Problem statement:
In your copy, reproduce each entry exactly and leave out the pictures.
[Opening Data records section]
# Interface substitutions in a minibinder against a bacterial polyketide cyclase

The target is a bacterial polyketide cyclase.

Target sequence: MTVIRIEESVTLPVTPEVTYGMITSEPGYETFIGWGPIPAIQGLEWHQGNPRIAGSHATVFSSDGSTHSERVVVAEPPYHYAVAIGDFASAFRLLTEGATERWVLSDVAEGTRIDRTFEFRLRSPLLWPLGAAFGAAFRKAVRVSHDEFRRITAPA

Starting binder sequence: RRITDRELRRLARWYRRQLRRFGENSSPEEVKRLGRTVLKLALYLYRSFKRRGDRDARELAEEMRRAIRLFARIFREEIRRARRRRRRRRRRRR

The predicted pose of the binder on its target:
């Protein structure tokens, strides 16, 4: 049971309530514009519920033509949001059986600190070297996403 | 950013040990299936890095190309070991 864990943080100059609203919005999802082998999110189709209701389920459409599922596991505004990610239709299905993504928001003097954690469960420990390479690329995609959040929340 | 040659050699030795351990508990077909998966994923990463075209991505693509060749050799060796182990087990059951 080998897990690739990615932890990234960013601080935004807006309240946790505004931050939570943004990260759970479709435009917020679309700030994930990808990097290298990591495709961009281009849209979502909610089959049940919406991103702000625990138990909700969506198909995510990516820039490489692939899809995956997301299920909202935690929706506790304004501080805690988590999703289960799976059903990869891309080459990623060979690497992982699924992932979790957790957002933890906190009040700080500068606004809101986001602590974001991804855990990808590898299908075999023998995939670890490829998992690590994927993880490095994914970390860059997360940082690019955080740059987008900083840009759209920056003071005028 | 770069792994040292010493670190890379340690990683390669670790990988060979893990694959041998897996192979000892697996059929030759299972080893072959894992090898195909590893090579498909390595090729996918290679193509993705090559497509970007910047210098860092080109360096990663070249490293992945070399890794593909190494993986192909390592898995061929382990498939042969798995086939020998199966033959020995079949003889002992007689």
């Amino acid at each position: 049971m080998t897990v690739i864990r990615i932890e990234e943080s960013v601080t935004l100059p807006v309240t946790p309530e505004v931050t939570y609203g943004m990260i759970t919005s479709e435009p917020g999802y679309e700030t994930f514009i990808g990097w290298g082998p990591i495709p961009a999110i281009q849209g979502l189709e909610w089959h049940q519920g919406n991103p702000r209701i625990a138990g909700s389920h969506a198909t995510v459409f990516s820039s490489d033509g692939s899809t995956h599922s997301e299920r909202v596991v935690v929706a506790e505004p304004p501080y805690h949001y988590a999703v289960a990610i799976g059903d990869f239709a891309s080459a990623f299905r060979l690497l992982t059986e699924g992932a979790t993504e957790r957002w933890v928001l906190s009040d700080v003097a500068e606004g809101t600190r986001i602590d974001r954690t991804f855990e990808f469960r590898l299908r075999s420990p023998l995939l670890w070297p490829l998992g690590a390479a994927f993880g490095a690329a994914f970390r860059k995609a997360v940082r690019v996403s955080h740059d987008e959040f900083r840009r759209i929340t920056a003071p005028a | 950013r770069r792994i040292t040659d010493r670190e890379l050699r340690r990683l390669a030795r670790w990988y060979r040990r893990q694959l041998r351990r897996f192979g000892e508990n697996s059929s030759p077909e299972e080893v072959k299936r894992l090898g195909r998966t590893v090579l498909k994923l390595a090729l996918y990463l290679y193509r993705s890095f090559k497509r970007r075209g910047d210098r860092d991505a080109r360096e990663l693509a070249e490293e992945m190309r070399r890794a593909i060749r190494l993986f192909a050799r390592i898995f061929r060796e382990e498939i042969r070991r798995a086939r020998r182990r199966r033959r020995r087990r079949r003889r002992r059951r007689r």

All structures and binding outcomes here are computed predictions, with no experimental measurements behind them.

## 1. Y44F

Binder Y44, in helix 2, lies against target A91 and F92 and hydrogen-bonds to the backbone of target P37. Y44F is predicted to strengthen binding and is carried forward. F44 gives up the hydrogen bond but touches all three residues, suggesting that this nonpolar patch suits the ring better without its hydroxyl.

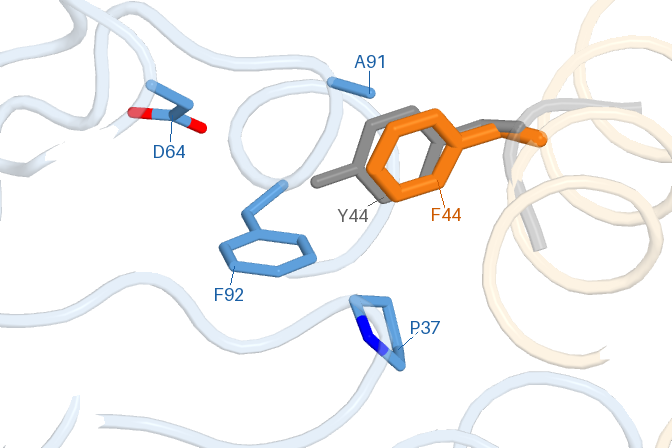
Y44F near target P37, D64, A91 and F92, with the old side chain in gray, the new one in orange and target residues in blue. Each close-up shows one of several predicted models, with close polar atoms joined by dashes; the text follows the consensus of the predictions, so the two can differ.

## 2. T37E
[Closing Data records section]
Result of this task:
# Interface substitutions in a minibinder against a bacterial polyketide cyclase

The target is a bacterial polyketide cyclase.

Target sequence: MTVIRIEESVTLPVTPEVTYGMITSEPGYETFIGWGPIPAIQGLEWHQGNPRIAGSHATVFSSDGSTHSERVVVAEPPYHYAVAIGDFASAFRLLTEGATERWVLSDVAEGTRIDRTFEFRLRSPLLWPLGAAFGAAFRKAVRVSHDEFRRITAPA

Starting binder sequence: RRITDRELRRLARWYRRQLRRFGENSSPEEVKRLGRTVLKLALYLYRSFKRRGDRDARELAEEMRRAIRLFARIFREEIRRARRRRRRRRRRRR

The predicted pose of the binder on its target:
């Protein structure tokens, strides 16, 4: 049971309530514009519920033509949001059986600190070297996403 | 950013040990299936890095190309070991 864990943080100059609203919005999802082998999110189709209701389920459409599922596991505004990610239709299905993504928001003097954690469960420990390479690329995609959040929340 | 040659050699030795351990508990077909998966994923990463075209991505693509060749050799060796182990087990059951 080998897990690739990615932890990234960013601080935004807006309240946790505004931050939570943004990260759970479709435009917020679309700030994930990808990097290298990591495709961009281009849209979502909610089959049940919406991103702000625990138990909700969506198909995510990516820039490489692939899809995956997301299920909202935690929706506790304004501080805690988590999703289960799976059903990869891309080459990623060979690497992982699924992932979790957790957002933890906190009040700080500068606004809101986001602590974001991804855990990808590898299908075999023998995939670890490829998992690590994927993880490095994914970390860059997360940082690019955080740059987008900083840009759209920056003071005028 | 770069792994040292010493670190890379340690990683390669670790990988060979893990694959041998897996192979000892697996059929030759299972080893072959894992090898195909590893090579498909390595090729996918290679193509993705090559497509970007910047210098860092080109360096990663070249490293992945070399890794593909190494993986192909390592898995061929382990498939042969798995086939020998199966033959020995079949003889002992007689």
């Amino acid at each position: 049971m080998t897990v690739i864990r990615i932890e990234e943080s960013v601080t935004l100059p807006v309240t946790p309530e505004v931050t939570y609203g943004m990260i759970t919005s479709e435009p917020g999802y679309e700030t994930f514009i990808g990097w290298g082998p990591i495709p961009a999110i281009q849209g979502l189709e909610w089959h049940q519920g919406n991103p702000r209701i625990a138990g909700s389920h969506a198909t995510v459409f990516s820039s490489d033509g692939s899809t995956h599922s997301e299920r909202v596991v935690v929706a506790e505004p304004p501080y805690h949001y988590a999703v289960a990610i799976g059903d990869f239709a891309s080459a990623f299905r060979l690497l992982t059986e699924g992932a979790t993504e957790r957002w933890v928001l906190s009040d700080v003097a500068e606004g809101t600190r986001i602590d974001r954690t991804f855990e990808f469960r590898l299908r075999s420990p023998l995939l670890w070297p490829l998992g690590a390479a994927f993880g490095a690329a994914f970390r860059k995609a997360v940082r690019v996403s955080h740059d987008e959040f900083r840009r759209i929340t920056a003071p005028a | 950013r770069r792994i040292t040659d010493r670190e890379l050699r340690r990683l390669a030795r670790w990988y060979r040990r893990q694959l041998r351990r897996f192979g000892e508990n697996s059929s030759p077909e299972e080893v072959k299936r894992l090898g195909r998966t590893v090579l498909k994923l390595a090729l996918y990463l290679y193509r993705s890095f090559k497509r970007r075209g910047d210098r860092d991505a080109r360096e990663l693509a070249e490293e992945m190309r070399r890794a593909i060749r190494l993986f192909a050799r390592i898995f061929r060796e382990e498939i042969r070991r798995a086939r020998r182990r199966r033959r020995r087990r079949r003889r002992r059951r007689r």

All structures and binding outcomes here are computed predictions, with no experimental measurements behind them.

## 1. Y44F

Binder Y44, in helix 2, lies against target A91 and F92 and hydrogen-bonds to the backbone of target P37. Y44F is predicted to strengthen binding and is carried forward. F44 gives up the hydrogen bond but touches all three residues, suggesting that this nonpolar patch suits the ring better without its hydroxyl.

Y44F near target P37, D64, A91 and F92, with the old side chain in gray, the new one in orange and target residues in blue. Each close-up shows one of several predicted models, with close polar atoms joined by dashes; the text follows the consensus of the predictions, so the two can differ.

## 2. T37E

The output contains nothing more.